Thirty-five years on, the brown leather, wood and shag pile environment in which Beverly tortures her guests looks gloriously retro. But 'Abigail's Party', co-created by Leigh's original ensemble, has proved to be much more than a cringey Essex period piece. There is a penetration and sympathy in Leigh's play that is often lacking in Alan Ayckbourn's forced and heightened suburban farces from the same era. It is not, as has sometimes been said, a snooty giggle at the expense of lower middle-class aspirations. As Lindsay Posner's finely judged revival makes clear, it's a classic study of material progress and spiritual despair via the recognisable medium of loveless, childless marriage.

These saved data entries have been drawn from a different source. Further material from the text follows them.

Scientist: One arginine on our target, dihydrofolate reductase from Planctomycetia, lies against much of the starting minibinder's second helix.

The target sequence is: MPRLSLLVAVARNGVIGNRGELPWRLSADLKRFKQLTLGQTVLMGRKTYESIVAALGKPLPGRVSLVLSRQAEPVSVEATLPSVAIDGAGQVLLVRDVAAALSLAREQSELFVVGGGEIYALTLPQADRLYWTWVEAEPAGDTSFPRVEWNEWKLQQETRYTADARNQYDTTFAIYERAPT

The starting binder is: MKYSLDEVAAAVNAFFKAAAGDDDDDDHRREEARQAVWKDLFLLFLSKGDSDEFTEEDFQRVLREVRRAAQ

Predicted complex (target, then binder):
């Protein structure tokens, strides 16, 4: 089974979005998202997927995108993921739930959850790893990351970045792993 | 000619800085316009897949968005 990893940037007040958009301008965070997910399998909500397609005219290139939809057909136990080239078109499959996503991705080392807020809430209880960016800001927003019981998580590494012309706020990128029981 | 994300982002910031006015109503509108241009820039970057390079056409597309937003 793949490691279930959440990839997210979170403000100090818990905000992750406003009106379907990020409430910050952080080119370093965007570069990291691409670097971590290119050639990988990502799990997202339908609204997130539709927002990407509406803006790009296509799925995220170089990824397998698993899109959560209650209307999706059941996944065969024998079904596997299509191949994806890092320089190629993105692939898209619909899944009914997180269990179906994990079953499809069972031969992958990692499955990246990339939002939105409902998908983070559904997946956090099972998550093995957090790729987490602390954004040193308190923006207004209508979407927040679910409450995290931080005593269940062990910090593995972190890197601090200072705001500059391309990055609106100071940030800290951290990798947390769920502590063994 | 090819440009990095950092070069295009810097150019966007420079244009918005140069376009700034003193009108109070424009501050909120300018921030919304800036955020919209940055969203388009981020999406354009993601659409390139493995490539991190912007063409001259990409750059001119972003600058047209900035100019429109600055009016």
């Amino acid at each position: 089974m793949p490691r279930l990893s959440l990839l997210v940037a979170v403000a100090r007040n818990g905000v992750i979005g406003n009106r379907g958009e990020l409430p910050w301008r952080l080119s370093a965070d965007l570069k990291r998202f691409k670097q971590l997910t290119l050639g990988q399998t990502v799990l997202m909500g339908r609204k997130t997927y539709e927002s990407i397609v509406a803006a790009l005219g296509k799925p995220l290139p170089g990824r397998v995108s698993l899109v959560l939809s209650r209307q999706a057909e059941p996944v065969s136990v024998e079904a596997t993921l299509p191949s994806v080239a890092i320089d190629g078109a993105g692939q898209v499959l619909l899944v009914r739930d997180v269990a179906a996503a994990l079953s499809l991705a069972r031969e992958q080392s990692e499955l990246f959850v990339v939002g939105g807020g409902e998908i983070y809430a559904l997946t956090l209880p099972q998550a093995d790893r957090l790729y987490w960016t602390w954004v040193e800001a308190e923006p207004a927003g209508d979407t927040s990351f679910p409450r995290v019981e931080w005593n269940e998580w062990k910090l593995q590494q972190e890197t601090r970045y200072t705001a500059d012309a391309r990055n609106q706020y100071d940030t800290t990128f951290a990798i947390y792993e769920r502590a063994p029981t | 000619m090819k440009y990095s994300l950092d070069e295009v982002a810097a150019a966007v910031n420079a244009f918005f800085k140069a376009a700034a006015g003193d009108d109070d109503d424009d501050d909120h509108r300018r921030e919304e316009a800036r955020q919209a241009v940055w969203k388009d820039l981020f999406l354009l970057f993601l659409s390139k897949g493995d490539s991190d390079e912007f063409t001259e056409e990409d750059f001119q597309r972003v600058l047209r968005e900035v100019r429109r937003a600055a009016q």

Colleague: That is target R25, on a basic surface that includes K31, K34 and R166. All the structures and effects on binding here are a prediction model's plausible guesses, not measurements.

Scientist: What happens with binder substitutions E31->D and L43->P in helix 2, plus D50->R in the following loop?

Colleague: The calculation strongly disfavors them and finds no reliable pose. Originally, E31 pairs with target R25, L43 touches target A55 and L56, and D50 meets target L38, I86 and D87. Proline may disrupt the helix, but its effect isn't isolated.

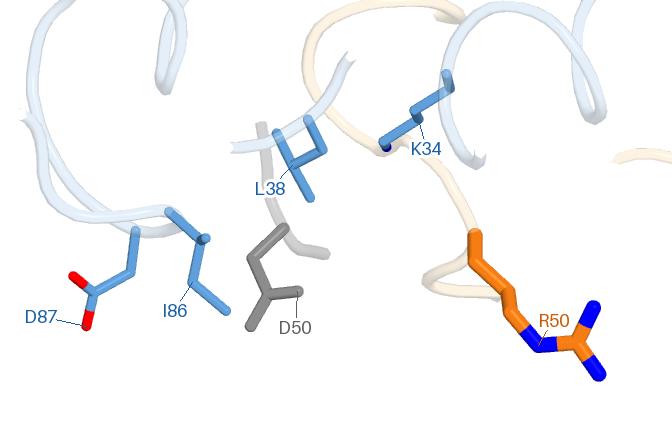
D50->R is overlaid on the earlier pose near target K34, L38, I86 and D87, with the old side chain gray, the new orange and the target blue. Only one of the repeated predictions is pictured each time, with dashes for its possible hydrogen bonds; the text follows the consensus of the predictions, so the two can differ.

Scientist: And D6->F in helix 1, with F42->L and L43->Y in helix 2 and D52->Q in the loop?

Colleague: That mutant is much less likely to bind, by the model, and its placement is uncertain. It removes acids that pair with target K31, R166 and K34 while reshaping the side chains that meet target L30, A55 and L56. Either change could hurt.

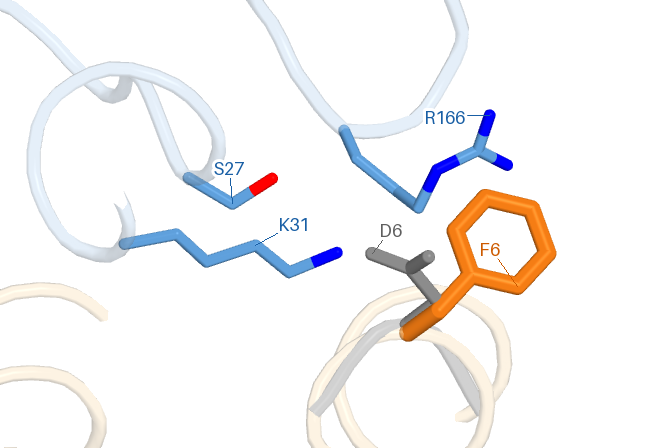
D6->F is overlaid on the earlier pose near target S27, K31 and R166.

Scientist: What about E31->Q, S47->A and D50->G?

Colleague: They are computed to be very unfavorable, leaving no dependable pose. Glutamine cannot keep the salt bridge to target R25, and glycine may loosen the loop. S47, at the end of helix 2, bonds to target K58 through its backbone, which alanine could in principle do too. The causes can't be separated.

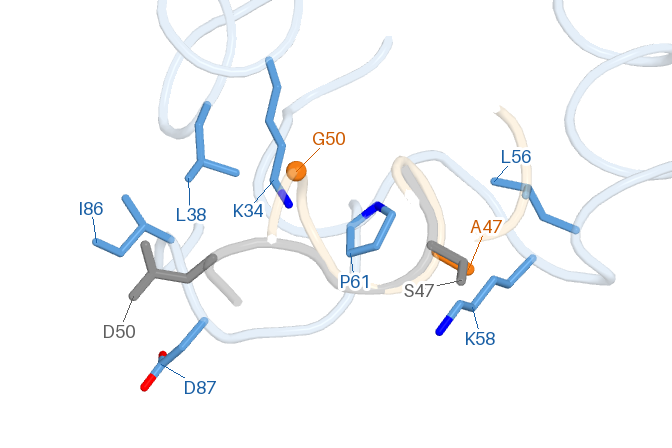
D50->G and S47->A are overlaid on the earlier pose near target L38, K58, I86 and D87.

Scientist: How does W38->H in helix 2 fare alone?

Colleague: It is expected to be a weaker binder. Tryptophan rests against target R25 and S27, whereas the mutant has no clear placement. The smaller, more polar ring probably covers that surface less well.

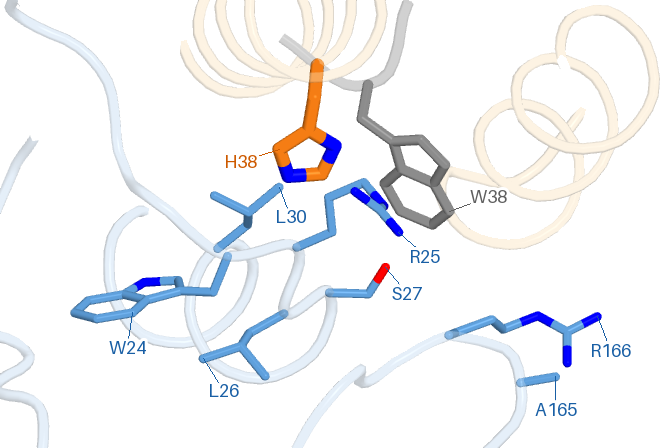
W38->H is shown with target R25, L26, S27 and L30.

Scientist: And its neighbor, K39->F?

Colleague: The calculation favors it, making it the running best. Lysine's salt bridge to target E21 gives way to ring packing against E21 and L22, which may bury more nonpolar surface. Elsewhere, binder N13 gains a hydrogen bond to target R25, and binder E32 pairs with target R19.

It's also horribly funny. Beverly and her hardworking henpecked husband Laurence (Andy Nyman) are the lead couple. But it's their neighbours, tongue-tied computer worker 'Tone' (Joe Absolom) and his charmless wife Angela (Natalie Casey) who are articulated with the greatest originality here. Casey, who has erased her usual good looks, all but steals the show as nurse Angela. With a gob like a bedpan and a dress like a patchwork bedspread, she hunches on the sofa, doling out monotonous revelations which humiliate her husband and delight the audience in equal measure.
Susannah Harker is also a treat as their posh, wet, polite neighbour Sue: she doesn't say much except 'Thank you', but she whinnies it with such elegant fatigue that it seems to sum up an entire class position.
Ultimately, Leigh's genius is for naturalistic character and this is rightly the fount of all laughter in Posner's sympathetic production. Pricelessly funny and painfully accurate, this is a vintage 'Party' which – despite its many cruelties – doesn't leave you with a sour taste in your mouth.